On the MIRS Monday podcast, democrat operative Mark Grebner, who was one of the plotters behind the Michigan Independent Redistricting Commission, revealed that it was actually fraudulently designed to allow more gerrymandering.
This isn't a surprise to those who closely studied the proposal. But it should be news to the millions of voters who assumed that the proposal was intended to produce reasonable district maps. The proposal has a ranked list of priorities that the commission is supposed to follow. At the top of the list are nearly equal populations, following the Voting Rights Act, and being contiguous, which were already law prior to the proposal. After that, the commission is instructed to draw districts based on 'communities of interest'.

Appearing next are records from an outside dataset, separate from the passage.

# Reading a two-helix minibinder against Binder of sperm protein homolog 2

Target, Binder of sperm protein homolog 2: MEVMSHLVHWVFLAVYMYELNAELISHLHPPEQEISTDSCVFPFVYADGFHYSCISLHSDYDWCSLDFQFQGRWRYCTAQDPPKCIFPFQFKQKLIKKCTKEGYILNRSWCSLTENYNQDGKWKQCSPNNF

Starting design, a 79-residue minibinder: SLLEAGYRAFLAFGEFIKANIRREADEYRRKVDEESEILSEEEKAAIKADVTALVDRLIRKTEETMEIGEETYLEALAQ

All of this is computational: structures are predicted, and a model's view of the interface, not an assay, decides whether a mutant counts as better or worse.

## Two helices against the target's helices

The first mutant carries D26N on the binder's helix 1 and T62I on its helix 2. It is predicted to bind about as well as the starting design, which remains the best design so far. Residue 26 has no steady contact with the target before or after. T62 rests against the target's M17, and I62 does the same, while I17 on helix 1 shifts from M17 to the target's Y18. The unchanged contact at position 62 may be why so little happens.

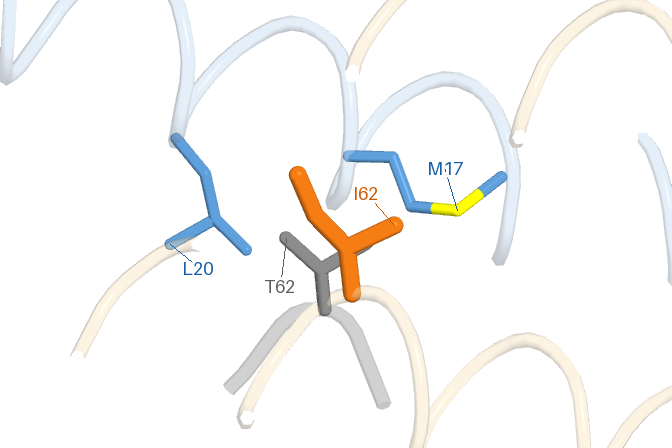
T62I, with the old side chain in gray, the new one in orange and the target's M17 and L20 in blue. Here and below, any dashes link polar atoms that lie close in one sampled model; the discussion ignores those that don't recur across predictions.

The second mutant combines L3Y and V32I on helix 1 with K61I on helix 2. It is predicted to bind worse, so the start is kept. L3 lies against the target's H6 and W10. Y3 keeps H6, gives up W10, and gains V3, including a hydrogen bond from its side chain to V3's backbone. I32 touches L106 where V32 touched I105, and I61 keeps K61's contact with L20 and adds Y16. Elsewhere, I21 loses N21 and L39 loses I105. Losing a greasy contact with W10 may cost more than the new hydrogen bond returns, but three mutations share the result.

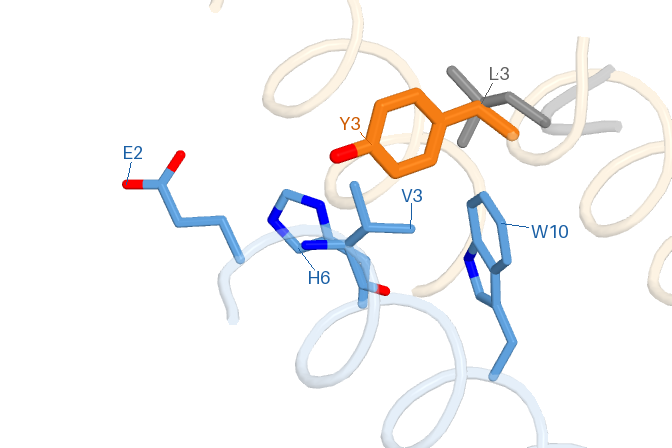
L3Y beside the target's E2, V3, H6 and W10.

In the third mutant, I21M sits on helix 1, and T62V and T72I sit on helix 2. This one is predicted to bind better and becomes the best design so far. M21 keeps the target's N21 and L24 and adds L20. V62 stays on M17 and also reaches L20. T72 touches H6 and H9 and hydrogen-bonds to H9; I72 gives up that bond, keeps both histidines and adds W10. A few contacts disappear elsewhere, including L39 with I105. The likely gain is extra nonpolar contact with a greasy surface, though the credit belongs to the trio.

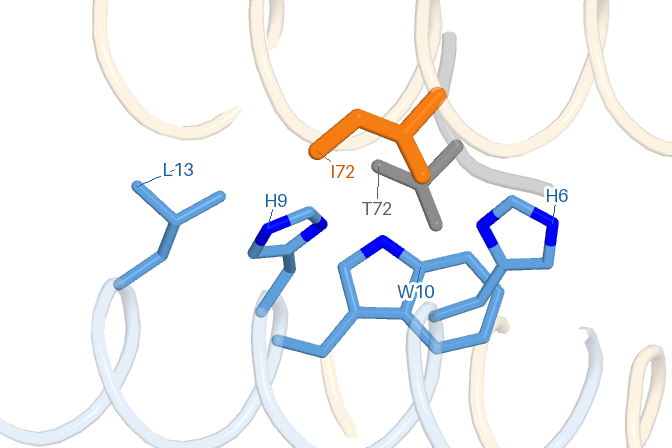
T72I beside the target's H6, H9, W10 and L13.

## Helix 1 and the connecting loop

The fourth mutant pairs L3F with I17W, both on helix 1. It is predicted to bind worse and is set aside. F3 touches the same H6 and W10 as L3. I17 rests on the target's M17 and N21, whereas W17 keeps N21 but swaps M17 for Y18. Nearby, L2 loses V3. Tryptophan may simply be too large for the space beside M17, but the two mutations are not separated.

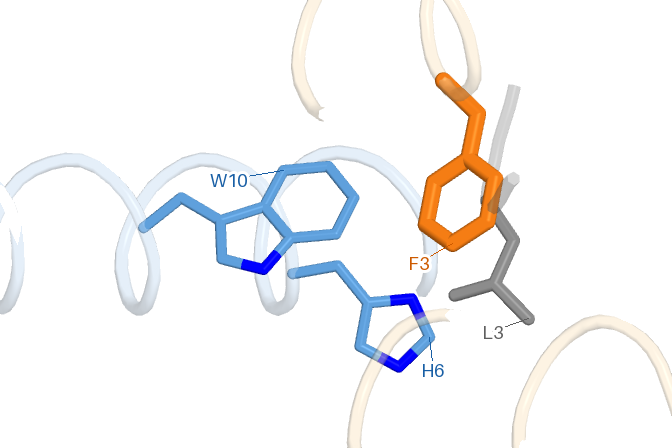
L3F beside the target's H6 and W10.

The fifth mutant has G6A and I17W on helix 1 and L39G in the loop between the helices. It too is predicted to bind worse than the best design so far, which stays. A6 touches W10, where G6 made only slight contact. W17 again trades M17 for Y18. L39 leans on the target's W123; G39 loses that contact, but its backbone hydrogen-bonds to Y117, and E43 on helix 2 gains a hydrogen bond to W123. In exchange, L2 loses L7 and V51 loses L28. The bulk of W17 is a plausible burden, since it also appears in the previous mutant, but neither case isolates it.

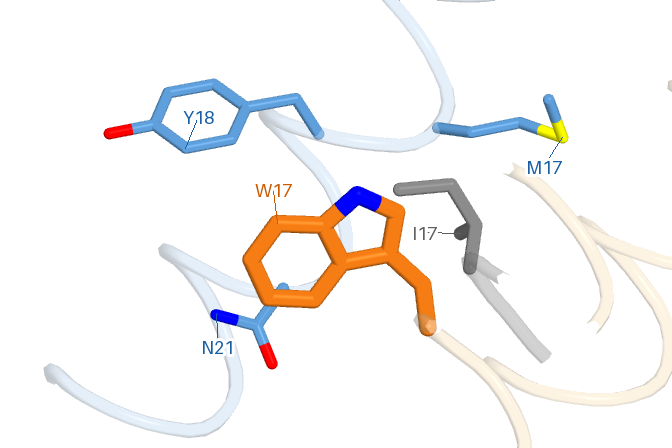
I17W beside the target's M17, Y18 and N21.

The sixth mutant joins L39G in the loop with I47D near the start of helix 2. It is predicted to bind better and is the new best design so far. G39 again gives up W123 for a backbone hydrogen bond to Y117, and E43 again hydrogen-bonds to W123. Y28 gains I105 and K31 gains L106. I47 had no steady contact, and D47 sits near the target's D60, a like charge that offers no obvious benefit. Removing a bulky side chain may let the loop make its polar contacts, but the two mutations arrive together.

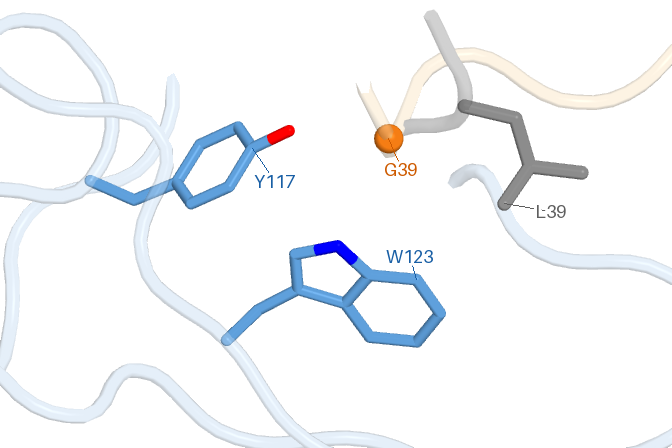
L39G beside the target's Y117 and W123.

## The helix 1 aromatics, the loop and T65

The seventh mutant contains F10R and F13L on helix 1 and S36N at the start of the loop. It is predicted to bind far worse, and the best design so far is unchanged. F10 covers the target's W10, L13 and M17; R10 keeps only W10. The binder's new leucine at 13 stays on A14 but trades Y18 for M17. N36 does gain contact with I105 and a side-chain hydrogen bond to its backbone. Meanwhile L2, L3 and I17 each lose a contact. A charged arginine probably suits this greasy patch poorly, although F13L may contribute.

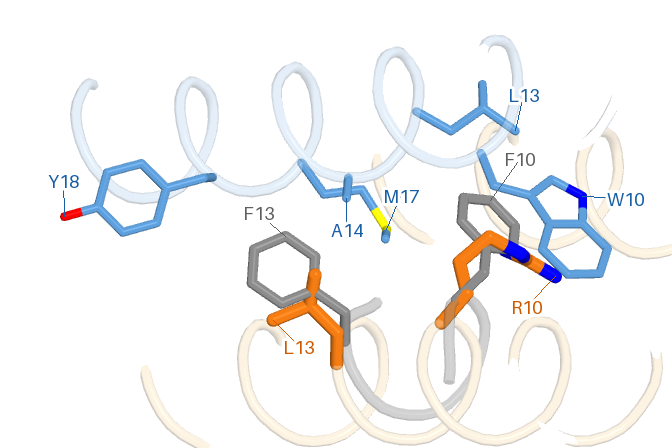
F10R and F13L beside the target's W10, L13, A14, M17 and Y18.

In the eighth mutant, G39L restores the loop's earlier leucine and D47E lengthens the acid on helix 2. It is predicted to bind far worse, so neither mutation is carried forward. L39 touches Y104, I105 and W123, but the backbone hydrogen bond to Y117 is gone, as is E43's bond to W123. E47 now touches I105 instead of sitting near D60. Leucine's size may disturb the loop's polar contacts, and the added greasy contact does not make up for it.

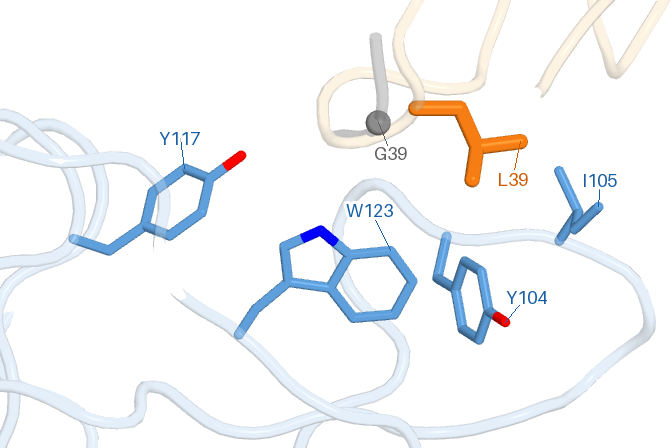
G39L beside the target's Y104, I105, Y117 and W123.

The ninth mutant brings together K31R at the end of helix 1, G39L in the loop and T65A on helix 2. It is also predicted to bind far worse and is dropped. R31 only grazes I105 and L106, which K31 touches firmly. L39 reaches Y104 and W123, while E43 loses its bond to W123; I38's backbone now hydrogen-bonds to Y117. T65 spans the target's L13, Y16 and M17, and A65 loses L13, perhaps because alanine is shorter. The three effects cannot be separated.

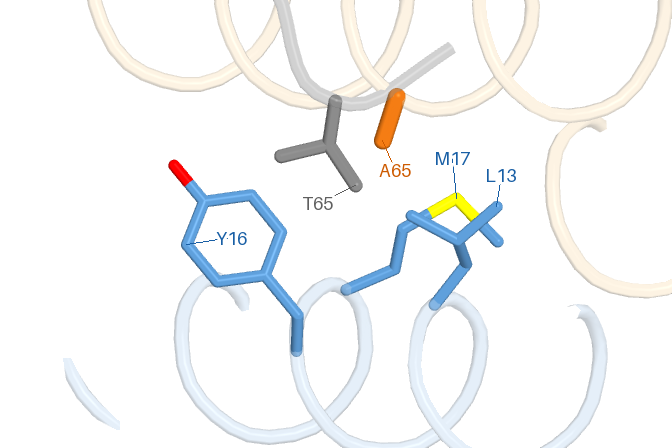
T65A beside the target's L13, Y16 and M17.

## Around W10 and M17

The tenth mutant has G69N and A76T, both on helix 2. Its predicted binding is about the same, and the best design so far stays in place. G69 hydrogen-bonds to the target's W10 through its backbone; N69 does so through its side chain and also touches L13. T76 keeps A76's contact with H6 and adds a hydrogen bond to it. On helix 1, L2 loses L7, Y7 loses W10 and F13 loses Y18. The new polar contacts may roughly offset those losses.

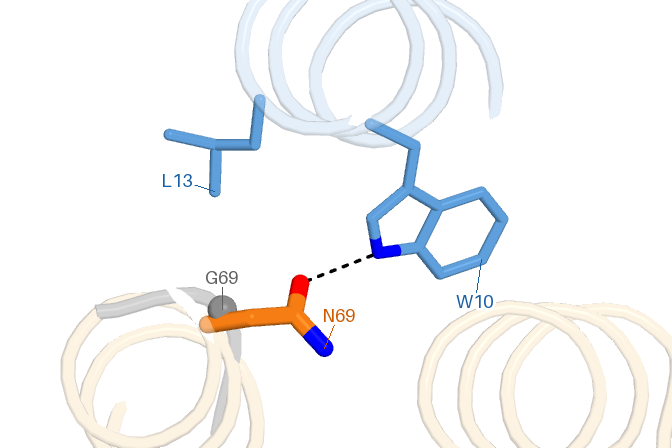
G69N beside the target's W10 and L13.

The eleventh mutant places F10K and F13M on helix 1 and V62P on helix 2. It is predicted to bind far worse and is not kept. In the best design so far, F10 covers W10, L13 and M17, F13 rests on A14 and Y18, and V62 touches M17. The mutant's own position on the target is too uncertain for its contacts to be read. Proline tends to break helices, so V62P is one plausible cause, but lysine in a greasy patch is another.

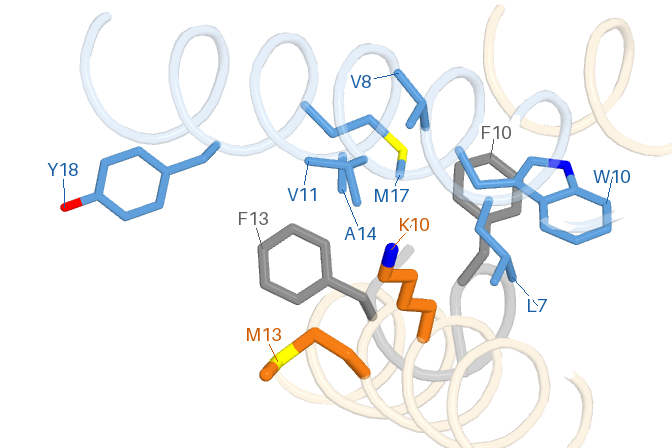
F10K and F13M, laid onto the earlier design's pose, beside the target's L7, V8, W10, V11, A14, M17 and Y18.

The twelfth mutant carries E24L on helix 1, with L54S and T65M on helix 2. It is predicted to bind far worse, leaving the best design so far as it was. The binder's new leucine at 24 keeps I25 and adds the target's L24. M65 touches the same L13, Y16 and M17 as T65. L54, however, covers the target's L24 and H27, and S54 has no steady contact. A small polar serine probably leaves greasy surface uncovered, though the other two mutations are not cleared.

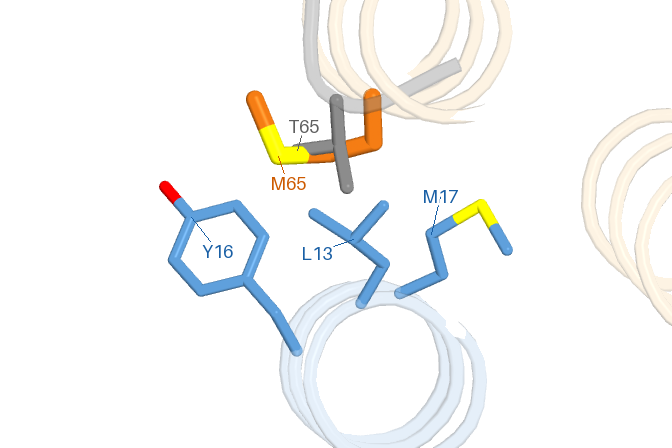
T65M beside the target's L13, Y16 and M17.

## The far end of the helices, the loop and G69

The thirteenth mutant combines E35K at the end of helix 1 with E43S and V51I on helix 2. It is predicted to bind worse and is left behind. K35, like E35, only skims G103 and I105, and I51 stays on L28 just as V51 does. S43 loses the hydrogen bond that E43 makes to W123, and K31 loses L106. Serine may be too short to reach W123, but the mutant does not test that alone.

What are they? Since there is no objective definition, a community of interest can be anything the commissioners want it to be. Moreover, this concept has been used to ignore traditional redistricting criteria like compactness that minimizing county and city splits.
The key quote came 22 minutes into the podcast:
'Communities of interest' is a will-o'-the-wisp. It's a reef of smoke. It can be whatever is necessary. And the crucial thing is who decides what's a community of interest that gets preserved. Answer: the commission does. Right? And who gets to review that? Frankly, nobody does. OK? So it's up to them. Now, was this originally intended? Yes. Yes. That's all I'm gonna say. Just, yes. That was built in, it was understood from the beginning.
Provisions further down the list like county integrity and compactness were never intended to be followed. The commission was set up to gerrymander in the name of 'communities of interest'. Will the commissioners allow themselves to be manipulated?